> [REQUIRED ACTION]: In the listing below, locate the lines that hold the string "Legionella". Copy those lines.

> [INFORMATION PROVIDED]:
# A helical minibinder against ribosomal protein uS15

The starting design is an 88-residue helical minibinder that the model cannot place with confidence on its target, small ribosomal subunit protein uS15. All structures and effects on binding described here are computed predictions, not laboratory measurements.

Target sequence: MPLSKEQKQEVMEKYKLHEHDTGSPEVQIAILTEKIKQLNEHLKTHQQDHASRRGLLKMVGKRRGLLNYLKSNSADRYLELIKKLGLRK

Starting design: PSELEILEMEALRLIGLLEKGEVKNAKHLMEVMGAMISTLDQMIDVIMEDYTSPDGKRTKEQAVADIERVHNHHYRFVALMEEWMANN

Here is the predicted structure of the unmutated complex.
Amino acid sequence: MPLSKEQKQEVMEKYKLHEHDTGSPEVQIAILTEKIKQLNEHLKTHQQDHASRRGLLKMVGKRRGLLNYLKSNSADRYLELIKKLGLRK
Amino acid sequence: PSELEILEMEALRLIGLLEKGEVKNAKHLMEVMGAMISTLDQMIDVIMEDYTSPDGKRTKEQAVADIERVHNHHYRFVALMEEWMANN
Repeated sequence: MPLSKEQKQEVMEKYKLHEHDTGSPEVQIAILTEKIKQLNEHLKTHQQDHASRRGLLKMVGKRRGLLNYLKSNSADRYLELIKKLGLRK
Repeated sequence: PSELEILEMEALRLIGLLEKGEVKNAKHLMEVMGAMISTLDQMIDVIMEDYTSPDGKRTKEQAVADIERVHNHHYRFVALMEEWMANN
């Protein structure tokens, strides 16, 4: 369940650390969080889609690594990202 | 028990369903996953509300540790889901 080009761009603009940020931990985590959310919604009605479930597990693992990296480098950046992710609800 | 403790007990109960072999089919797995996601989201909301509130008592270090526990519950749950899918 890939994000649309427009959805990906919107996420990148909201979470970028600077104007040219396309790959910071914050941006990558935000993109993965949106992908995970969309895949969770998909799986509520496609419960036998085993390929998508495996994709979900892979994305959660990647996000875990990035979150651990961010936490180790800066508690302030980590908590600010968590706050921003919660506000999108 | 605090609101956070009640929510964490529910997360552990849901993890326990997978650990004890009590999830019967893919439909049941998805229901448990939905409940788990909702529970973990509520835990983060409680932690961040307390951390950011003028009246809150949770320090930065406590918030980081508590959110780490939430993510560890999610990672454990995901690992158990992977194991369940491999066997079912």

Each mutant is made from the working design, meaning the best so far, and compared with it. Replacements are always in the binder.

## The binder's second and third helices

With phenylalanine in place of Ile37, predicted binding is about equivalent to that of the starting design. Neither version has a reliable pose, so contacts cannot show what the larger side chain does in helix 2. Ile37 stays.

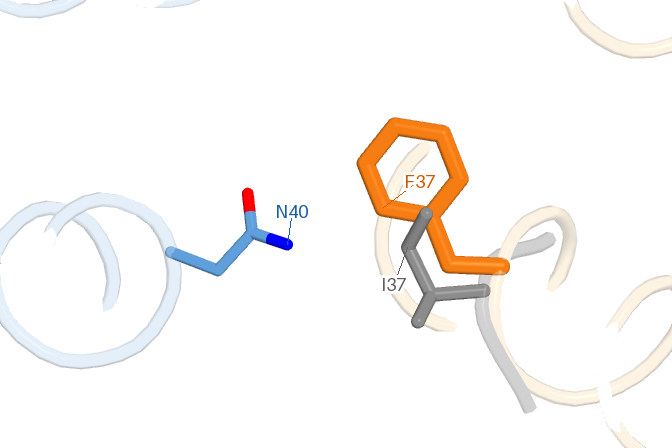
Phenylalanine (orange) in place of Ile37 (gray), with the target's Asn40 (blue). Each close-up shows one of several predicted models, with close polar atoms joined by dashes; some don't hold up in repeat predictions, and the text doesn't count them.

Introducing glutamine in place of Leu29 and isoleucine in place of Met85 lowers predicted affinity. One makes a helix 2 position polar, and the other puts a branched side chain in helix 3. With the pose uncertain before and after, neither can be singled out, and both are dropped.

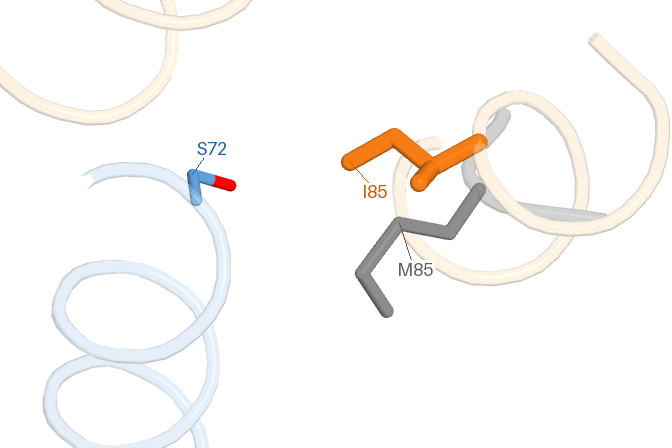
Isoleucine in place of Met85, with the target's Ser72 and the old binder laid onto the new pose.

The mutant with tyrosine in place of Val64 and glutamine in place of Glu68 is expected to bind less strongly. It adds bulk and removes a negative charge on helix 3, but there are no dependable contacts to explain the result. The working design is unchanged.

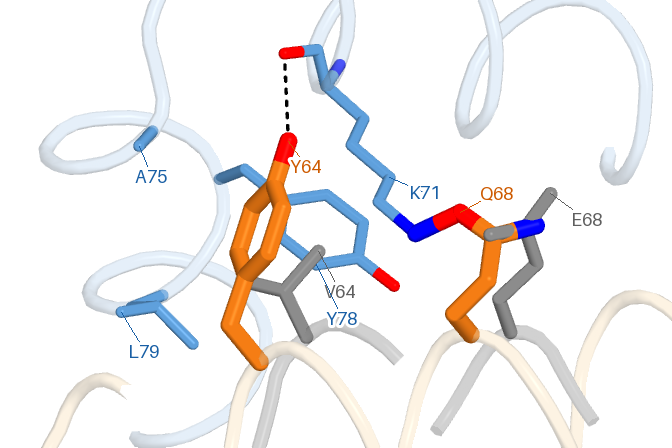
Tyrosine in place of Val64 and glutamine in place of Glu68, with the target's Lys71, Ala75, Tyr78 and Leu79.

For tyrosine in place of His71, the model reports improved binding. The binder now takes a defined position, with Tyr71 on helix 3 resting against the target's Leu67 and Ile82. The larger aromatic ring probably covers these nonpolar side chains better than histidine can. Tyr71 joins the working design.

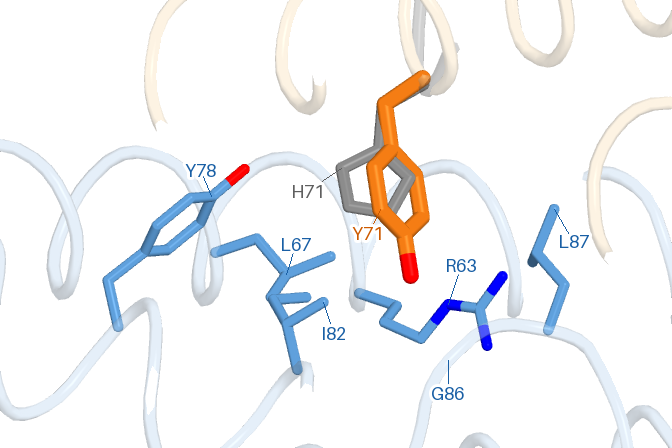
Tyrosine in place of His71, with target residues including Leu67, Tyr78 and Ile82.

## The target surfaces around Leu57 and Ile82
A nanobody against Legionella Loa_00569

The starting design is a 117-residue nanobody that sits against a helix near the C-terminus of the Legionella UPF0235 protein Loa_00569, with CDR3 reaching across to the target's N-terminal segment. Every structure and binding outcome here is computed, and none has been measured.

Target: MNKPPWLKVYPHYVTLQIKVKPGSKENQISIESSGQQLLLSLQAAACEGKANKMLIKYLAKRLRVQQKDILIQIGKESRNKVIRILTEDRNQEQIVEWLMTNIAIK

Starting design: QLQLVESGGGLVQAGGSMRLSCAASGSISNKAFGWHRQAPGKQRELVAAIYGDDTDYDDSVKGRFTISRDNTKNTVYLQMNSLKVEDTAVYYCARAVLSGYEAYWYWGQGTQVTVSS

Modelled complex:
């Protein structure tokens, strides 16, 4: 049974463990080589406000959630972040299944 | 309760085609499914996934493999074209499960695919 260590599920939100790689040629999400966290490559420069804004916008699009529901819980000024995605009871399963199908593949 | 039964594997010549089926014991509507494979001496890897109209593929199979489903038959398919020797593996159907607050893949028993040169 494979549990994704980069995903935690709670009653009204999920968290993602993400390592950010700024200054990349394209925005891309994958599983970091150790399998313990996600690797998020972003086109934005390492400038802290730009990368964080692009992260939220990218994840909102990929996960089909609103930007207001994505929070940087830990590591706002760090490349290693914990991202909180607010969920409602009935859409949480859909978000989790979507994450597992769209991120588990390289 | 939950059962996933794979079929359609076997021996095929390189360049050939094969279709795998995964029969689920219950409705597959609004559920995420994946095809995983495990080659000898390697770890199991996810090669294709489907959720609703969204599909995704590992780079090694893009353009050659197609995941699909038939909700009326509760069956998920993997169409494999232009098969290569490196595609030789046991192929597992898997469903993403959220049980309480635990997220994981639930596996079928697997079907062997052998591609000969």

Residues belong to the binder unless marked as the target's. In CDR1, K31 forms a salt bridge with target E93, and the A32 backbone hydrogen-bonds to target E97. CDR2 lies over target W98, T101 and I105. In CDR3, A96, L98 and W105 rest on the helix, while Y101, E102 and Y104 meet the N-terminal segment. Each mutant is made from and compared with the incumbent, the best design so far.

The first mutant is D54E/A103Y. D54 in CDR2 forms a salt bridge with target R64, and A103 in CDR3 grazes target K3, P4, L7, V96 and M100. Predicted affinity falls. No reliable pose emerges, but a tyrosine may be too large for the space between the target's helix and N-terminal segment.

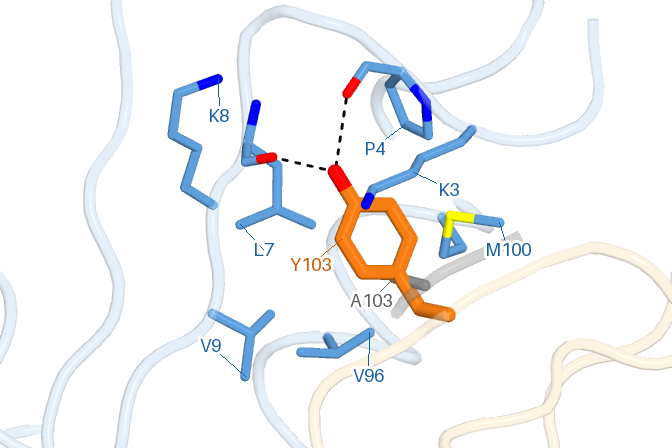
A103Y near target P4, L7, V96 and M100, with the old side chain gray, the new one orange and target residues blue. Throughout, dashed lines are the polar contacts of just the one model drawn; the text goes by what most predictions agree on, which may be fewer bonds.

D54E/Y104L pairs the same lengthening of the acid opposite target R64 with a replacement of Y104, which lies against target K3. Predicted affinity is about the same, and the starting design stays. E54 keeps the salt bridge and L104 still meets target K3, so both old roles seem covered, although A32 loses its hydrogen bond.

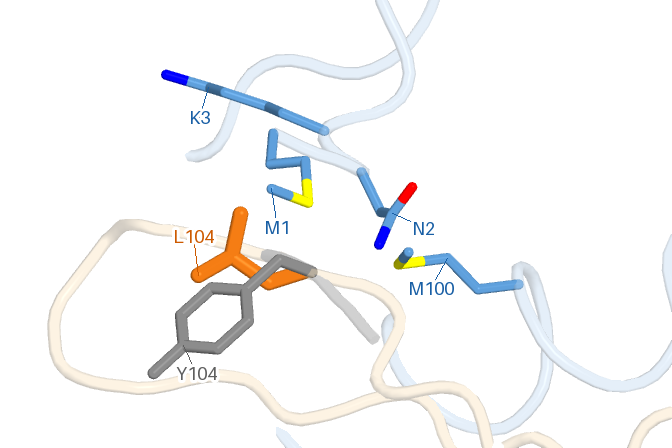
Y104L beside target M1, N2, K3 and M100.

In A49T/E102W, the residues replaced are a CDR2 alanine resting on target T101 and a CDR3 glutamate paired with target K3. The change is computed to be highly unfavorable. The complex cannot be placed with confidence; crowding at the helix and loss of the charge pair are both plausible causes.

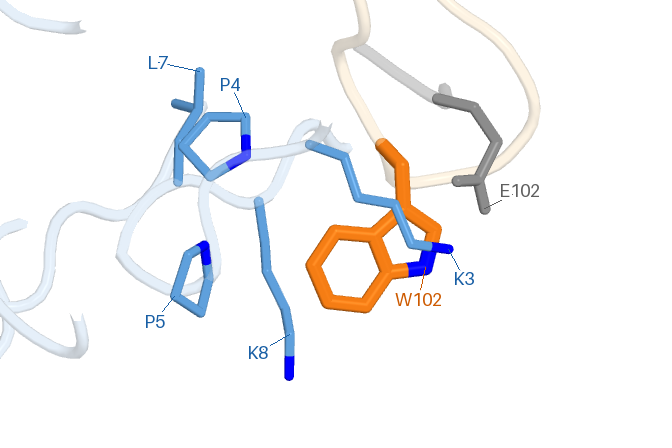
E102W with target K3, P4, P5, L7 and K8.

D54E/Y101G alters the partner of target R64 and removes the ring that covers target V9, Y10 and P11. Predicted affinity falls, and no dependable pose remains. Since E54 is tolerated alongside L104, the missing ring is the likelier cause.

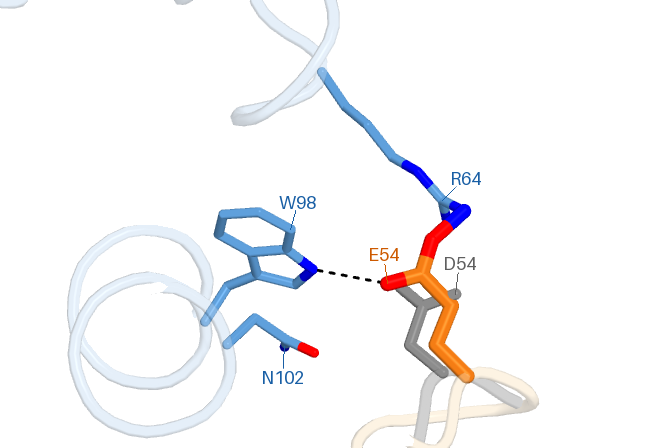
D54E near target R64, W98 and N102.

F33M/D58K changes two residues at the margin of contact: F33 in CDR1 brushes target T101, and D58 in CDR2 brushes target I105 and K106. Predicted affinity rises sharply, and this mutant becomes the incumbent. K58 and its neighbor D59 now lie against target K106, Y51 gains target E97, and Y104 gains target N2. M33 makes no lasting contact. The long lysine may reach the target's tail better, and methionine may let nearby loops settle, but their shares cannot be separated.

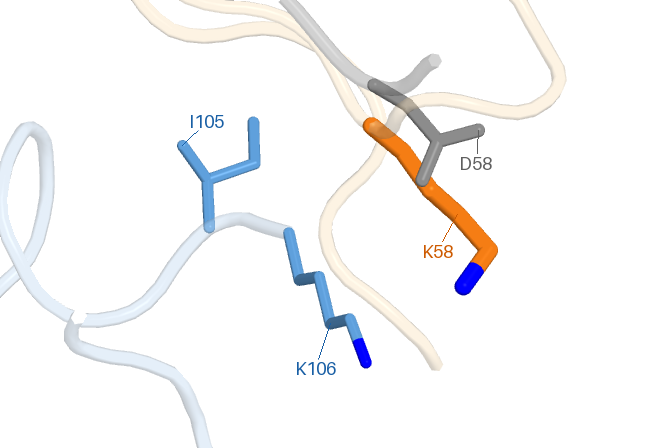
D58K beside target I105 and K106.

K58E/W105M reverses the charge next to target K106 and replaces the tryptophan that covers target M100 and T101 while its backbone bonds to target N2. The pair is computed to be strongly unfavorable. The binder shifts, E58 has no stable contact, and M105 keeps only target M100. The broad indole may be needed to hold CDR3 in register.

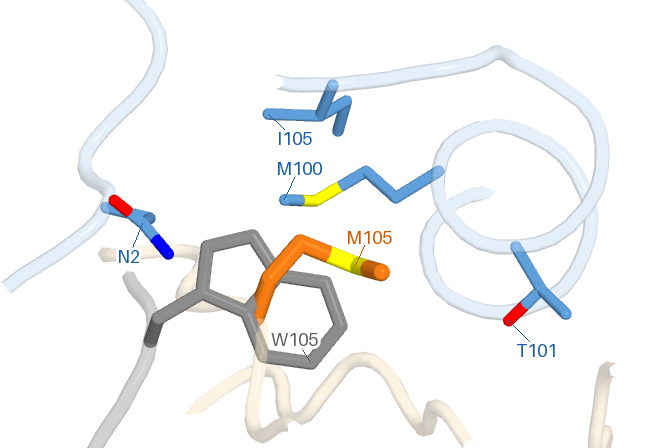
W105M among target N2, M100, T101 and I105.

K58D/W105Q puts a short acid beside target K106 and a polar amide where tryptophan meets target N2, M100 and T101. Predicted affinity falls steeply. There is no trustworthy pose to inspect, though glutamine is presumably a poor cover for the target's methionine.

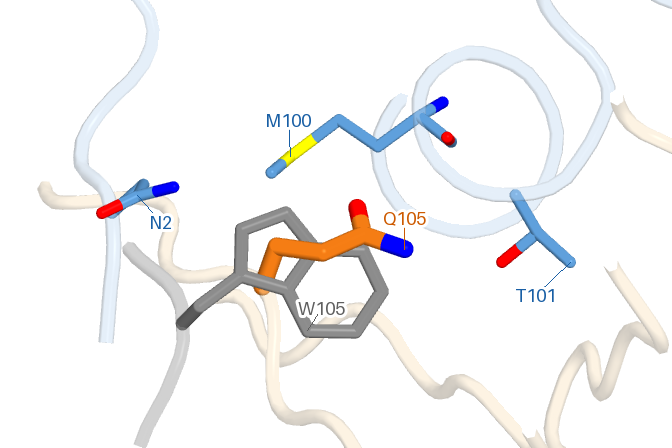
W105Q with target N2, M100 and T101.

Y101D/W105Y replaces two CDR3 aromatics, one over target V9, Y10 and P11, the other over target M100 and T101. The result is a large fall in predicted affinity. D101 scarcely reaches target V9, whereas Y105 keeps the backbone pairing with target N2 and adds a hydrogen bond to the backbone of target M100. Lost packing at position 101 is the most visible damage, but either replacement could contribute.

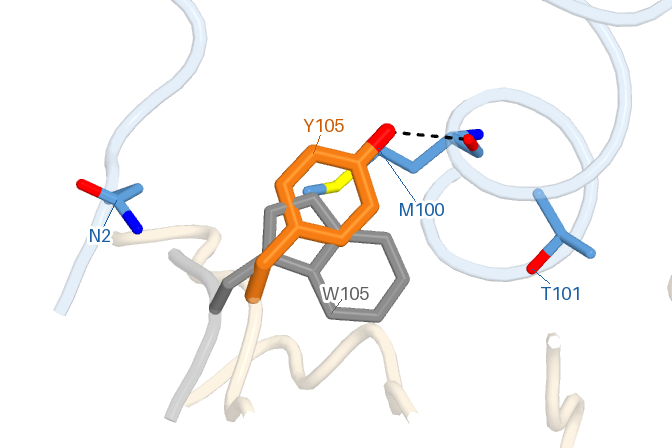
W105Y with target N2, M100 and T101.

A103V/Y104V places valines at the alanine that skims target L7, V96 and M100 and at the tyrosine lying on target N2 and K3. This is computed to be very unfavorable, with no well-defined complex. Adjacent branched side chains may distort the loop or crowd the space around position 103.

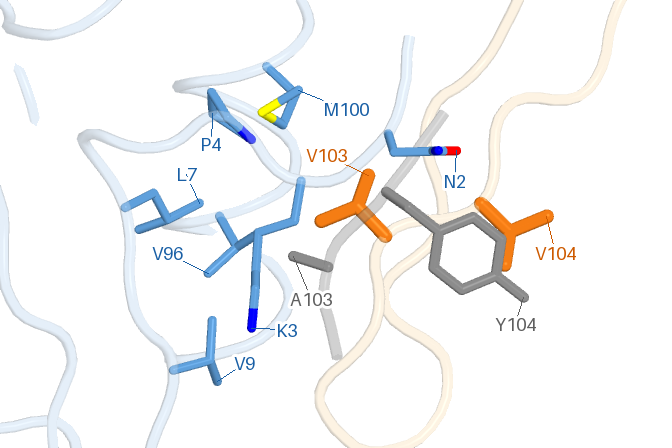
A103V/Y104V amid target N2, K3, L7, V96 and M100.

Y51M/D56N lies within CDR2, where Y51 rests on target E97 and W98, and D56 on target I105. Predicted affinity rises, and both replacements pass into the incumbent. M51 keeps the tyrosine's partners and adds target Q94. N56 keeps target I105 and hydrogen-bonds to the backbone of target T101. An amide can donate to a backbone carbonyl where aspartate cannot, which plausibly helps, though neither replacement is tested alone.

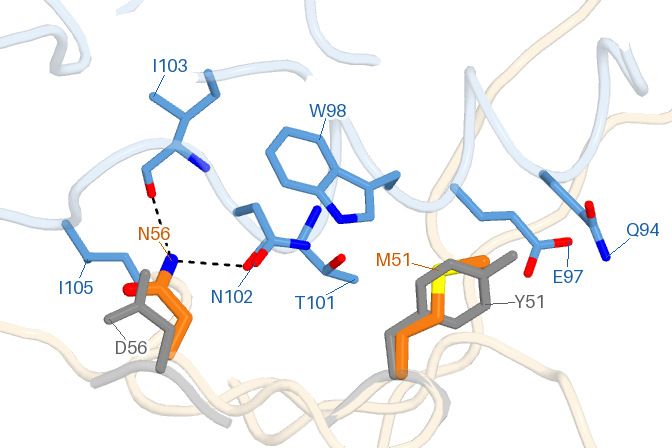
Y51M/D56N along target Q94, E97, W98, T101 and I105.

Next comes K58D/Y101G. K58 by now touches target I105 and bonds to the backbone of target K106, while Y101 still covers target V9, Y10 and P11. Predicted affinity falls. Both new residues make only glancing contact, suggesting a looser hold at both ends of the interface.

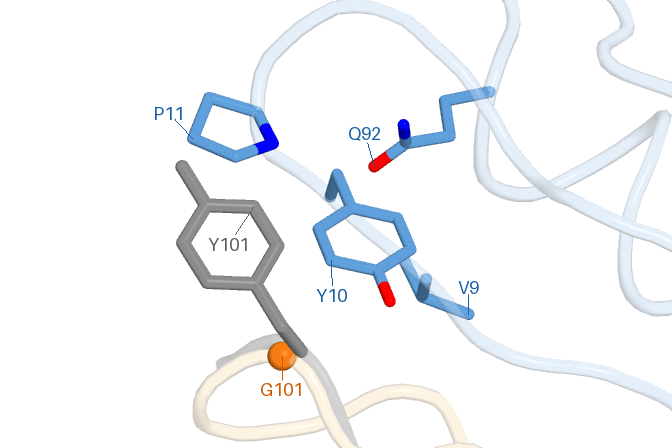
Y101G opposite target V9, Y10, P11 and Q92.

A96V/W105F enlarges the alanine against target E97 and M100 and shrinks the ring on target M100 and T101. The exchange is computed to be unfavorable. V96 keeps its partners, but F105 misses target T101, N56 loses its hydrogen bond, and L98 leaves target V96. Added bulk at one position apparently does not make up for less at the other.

> [ANSWER SPACE]:
A nanobody against Legionella Loa_00569
The starting design is a 117-residue nanobody that sits against a helix near the C-terminus of the Legionella UPF0235 protein Loa_00569, with CDR3 reaching across to the target's N-terminal segment. Every structure and binding outcome here is computed, and none has been measured.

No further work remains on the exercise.